JEWISH JOURNAL : LOVE and HEARTACHE by HAYLEY FOX - PSYCHIATRIC CARE - LA's MENTAL HEALTH SYSTEM
EXCERPTS: According to the Los Angeles Homeless Services Authority, L.A. is home to nearly 9,000 homeless people with mental illnesses. In L.A. County jails, there were more than 4,000 inmates with mental illness as of May 2016, the Los Angeles Times reported last month. Without access to proper treatment, housing or legal guidance, it’s all too easy for people to fall between the cracks or simply get lost amid the bureaucracy. In fact, Laurie himself was a casualty of this overloaded system, and without his brother’s diligence, he would have ended up standing trial instead of being recognized by the court as mentally ill and being placed under a conservatorship.
Greg Spiegel is the director of strategic initiatives at the Inner City Law Center on Skid Row. For more than 35 years, this nonprofit law firm has been helping protect low-income families from eviction, developing strategies to end homelessness and placing veterans, the homeless and the disabled into secure, affordable housing.
“Over the last 10, 15, 20 years, we’ve learned that the way to end somebody’s homelessness is housing first,” Spiegel told the Journal in an interview.
It’s difficult for people to get clean or consistently take medication while living on the street, Spiegel said, so for individuals like Laurie Ritz with a serious mental illness, and/or those with drug addiction, the best first step on the road to recovery is permanent supportive housing. Such stable, long-term accommodations include built-in support systems that many homeless need, including doctors and counselors.

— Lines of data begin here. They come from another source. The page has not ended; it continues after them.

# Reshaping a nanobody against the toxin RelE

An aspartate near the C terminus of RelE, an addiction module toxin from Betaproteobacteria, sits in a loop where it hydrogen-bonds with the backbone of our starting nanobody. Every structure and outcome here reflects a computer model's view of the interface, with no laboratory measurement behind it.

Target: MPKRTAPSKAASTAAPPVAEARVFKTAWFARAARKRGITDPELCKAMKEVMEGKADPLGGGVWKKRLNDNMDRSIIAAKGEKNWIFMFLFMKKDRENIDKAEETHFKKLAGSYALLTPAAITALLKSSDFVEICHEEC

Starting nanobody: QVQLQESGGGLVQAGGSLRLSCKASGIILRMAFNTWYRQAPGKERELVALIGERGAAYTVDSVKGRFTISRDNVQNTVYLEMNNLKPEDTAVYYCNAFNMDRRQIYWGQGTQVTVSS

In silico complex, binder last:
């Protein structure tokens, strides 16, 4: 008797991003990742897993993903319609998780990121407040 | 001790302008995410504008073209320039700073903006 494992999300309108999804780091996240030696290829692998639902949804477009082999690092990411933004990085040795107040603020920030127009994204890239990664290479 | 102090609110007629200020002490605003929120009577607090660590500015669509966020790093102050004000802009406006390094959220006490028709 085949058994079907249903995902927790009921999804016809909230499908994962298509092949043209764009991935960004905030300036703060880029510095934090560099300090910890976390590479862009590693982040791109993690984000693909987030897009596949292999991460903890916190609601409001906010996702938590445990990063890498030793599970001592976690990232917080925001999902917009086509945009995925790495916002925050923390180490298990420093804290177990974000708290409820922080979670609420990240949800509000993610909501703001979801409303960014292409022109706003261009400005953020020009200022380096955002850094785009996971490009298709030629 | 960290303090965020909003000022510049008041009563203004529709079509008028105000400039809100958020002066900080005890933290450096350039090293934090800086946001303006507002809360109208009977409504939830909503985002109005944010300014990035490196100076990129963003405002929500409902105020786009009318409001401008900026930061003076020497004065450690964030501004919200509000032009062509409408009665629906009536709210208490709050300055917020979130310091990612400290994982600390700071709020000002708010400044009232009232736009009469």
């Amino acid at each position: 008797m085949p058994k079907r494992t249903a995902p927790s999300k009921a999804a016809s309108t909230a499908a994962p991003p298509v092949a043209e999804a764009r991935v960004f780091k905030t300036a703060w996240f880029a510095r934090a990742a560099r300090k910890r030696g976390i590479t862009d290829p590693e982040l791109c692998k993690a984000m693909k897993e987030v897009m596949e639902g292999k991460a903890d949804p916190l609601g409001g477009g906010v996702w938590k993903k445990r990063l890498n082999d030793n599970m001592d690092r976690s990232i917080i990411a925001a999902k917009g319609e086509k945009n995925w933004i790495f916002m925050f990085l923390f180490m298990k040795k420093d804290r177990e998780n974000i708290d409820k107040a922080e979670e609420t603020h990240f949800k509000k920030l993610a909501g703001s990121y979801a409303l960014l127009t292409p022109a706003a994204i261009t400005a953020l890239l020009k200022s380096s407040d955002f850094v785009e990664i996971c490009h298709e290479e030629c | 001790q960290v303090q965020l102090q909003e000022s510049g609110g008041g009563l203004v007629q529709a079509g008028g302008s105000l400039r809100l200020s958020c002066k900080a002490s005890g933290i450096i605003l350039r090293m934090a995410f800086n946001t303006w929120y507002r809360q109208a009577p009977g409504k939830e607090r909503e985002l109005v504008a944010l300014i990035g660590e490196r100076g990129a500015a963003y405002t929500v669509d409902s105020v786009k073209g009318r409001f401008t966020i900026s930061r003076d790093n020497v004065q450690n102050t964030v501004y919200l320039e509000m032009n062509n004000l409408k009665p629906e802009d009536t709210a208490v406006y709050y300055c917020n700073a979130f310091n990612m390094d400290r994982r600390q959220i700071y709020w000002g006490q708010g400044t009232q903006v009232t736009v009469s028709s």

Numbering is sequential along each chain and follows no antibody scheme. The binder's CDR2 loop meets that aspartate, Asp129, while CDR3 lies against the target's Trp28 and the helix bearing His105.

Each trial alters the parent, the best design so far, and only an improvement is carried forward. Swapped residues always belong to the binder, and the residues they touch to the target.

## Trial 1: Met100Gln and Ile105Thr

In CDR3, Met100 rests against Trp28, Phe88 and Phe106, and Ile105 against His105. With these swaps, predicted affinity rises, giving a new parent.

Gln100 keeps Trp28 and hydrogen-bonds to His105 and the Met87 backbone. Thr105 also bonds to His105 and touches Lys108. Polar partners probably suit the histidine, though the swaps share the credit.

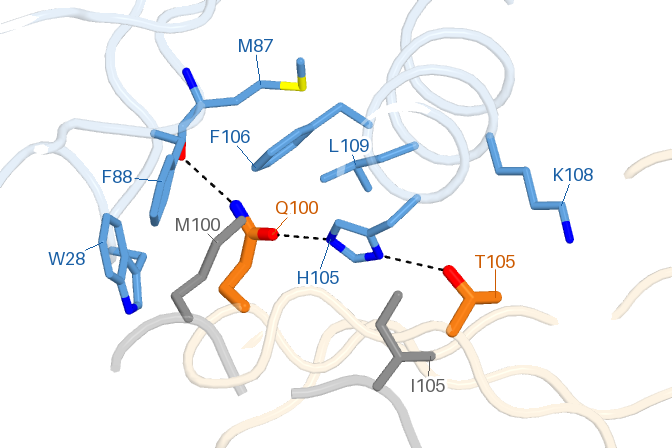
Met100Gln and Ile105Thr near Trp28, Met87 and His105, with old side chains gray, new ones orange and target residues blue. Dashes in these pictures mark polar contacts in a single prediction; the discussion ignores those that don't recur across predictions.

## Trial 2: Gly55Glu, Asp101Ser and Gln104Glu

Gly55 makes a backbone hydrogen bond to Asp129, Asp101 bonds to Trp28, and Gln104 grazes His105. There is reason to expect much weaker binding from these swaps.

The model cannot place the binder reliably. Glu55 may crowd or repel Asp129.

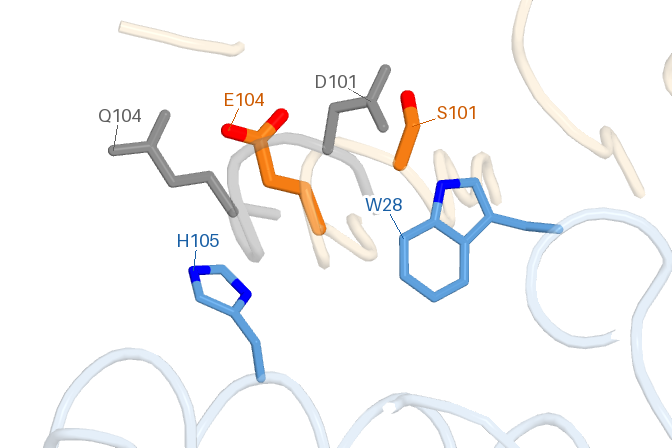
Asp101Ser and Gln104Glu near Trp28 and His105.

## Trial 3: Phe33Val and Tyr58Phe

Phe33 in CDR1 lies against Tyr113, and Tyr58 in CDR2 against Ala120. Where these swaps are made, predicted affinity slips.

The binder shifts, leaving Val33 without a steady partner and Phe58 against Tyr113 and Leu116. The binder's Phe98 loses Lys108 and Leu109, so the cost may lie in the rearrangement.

...Given L.A.’s housing shortage and lack of other stabilizing resources, many individuals with mental illnesses end up in L.A. County’s Twin Towers Correctional Facility, making it one of the largest mental health facilities in the United States. In just the past few years, Laurie has been sent to the decrepit downtown L.A. jail on multiple occasions, for up to six months. Much of this time was spent waiting for a judge to decide whether he was competent to stand trial.

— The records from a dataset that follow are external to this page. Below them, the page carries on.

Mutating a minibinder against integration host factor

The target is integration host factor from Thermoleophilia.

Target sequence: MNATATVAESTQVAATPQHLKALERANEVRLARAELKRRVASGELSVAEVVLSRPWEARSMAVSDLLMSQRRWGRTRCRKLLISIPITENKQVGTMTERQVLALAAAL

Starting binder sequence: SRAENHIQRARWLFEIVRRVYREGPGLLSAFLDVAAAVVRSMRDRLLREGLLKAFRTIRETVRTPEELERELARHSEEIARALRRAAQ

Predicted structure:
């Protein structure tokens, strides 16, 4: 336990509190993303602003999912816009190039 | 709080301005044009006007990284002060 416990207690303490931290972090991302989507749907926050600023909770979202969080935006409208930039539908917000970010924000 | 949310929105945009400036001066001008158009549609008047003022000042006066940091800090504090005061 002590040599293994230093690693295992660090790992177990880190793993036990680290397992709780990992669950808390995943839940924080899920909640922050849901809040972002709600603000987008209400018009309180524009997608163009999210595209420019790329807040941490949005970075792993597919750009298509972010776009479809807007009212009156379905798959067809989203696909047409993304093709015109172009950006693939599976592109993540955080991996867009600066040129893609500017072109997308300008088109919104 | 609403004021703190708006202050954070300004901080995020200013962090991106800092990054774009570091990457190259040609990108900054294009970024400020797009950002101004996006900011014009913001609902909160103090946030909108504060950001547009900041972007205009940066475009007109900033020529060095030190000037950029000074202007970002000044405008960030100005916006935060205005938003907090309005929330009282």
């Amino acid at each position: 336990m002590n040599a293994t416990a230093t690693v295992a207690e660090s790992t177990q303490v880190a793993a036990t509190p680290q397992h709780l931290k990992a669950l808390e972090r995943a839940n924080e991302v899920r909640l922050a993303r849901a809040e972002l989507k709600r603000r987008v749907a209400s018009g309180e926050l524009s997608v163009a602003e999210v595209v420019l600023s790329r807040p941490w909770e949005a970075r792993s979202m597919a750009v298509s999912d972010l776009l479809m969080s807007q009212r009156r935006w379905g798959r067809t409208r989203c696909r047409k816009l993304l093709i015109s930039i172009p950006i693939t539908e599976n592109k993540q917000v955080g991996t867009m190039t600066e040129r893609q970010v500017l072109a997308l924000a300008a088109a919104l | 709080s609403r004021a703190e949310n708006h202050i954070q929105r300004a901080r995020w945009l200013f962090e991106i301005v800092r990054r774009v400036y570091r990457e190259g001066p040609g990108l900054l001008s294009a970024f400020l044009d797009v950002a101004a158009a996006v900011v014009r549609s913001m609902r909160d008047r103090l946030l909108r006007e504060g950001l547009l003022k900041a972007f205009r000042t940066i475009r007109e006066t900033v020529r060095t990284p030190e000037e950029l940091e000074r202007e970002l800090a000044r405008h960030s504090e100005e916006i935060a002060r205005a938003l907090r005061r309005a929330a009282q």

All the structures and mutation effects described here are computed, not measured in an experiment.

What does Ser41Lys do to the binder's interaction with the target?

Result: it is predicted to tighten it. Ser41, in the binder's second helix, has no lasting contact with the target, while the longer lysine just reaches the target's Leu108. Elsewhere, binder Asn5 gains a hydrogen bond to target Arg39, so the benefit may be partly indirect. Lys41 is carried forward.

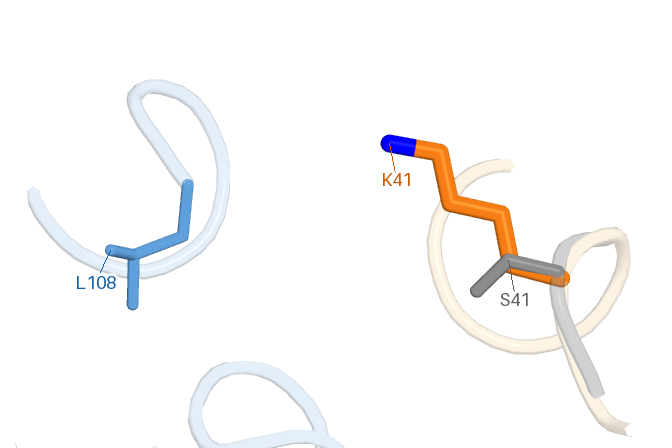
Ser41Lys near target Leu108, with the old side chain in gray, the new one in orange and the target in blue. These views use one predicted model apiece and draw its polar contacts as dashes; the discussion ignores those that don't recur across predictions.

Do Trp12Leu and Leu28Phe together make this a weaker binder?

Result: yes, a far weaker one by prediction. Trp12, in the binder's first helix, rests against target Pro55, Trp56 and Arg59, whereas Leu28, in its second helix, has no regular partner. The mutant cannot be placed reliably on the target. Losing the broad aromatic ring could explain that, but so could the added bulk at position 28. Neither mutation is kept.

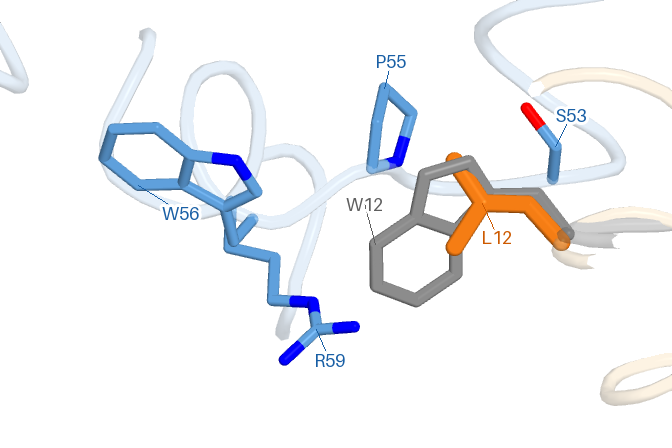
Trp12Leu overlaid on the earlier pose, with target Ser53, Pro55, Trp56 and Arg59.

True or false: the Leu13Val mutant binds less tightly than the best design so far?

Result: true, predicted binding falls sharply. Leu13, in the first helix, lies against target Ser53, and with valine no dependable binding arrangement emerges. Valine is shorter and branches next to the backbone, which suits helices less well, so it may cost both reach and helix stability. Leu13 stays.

“Each time is one too many,” said Laurie, who agreed to share his story with the Journal in an effort to help others avoid his same fate. “It’s not the kind of place anyone wants to go to, and certainly not go back to again.”

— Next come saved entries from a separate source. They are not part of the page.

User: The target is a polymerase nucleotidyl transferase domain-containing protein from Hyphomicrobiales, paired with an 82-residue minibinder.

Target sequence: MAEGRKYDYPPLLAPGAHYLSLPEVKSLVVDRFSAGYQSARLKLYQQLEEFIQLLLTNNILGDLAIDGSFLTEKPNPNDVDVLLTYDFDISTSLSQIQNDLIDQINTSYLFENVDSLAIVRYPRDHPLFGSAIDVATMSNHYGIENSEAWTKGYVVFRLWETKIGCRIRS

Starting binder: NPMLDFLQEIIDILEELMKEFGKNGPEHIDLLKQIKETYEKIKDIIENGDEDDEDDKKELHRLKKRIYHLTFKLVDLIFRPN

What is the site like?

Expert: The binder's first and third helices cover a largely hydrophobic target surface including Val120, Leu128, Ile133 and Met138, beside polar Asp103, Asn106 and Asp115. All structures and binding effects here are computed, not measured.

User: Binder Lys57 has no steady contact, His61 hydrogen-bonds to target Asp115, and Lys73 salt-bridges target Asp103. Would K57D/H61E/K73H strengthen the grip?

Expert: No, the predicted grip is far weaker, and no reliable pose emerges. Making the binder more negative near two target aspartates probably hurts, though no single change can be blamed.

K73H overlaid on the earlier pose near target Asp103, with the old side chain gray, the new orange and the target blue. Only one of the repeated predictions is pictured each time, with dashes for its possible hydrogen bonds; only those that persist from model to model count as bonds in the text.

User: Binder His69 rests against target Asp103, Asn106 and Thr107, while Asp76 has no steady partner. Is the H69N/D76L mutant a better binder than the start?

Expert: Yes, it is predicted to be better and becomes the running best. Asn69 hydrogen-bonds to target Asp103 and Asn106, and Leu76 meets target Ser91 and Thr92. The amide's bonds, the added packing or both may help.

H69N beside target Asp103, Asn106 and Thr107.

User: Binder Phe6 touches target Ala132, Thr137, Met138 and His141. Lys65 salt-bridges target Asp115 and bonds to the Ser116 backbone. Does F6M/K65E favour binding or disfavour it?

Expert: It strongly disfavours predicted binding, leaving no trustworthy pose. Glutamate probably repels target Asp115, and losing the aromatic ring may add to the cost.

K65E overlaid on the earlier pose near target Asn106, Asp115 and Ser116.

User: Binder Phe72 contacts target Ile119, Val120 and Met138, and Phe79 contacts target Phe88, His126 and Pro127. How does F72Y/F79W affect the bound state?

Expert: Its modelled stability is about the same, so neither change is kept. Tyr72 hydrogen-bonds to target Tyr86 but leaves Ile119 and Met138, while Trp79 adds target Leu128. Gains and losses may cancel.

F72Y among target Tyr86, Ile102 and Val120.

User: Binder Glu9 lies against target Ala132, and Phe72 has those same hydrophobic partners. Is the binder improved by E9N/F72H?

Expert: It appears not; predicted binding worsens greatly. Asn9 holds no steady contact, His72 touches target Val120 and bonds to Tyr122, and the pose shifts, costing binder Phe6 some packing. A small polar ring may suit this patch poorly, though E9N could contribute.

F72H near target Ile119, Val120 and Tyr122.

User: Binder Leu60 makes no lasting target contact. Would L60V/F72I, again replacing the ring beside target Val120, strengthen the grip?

L.A. County’s inadequate treatment of its mentally ill inmates has been widely criticized by mental health advocates and the federal government alike. In 2014, the U.S. Department of Justice, which had been monitoring conditions within the jails for more than a decade, concluded “serious deficiencies” remain in the mental health care system. These are made worse by “inadequate supervision and deplorable environmental conditions,” such as insufficient cleaning of “feces-smeared cells,” depriving inmates of their constitutional right to mental health care.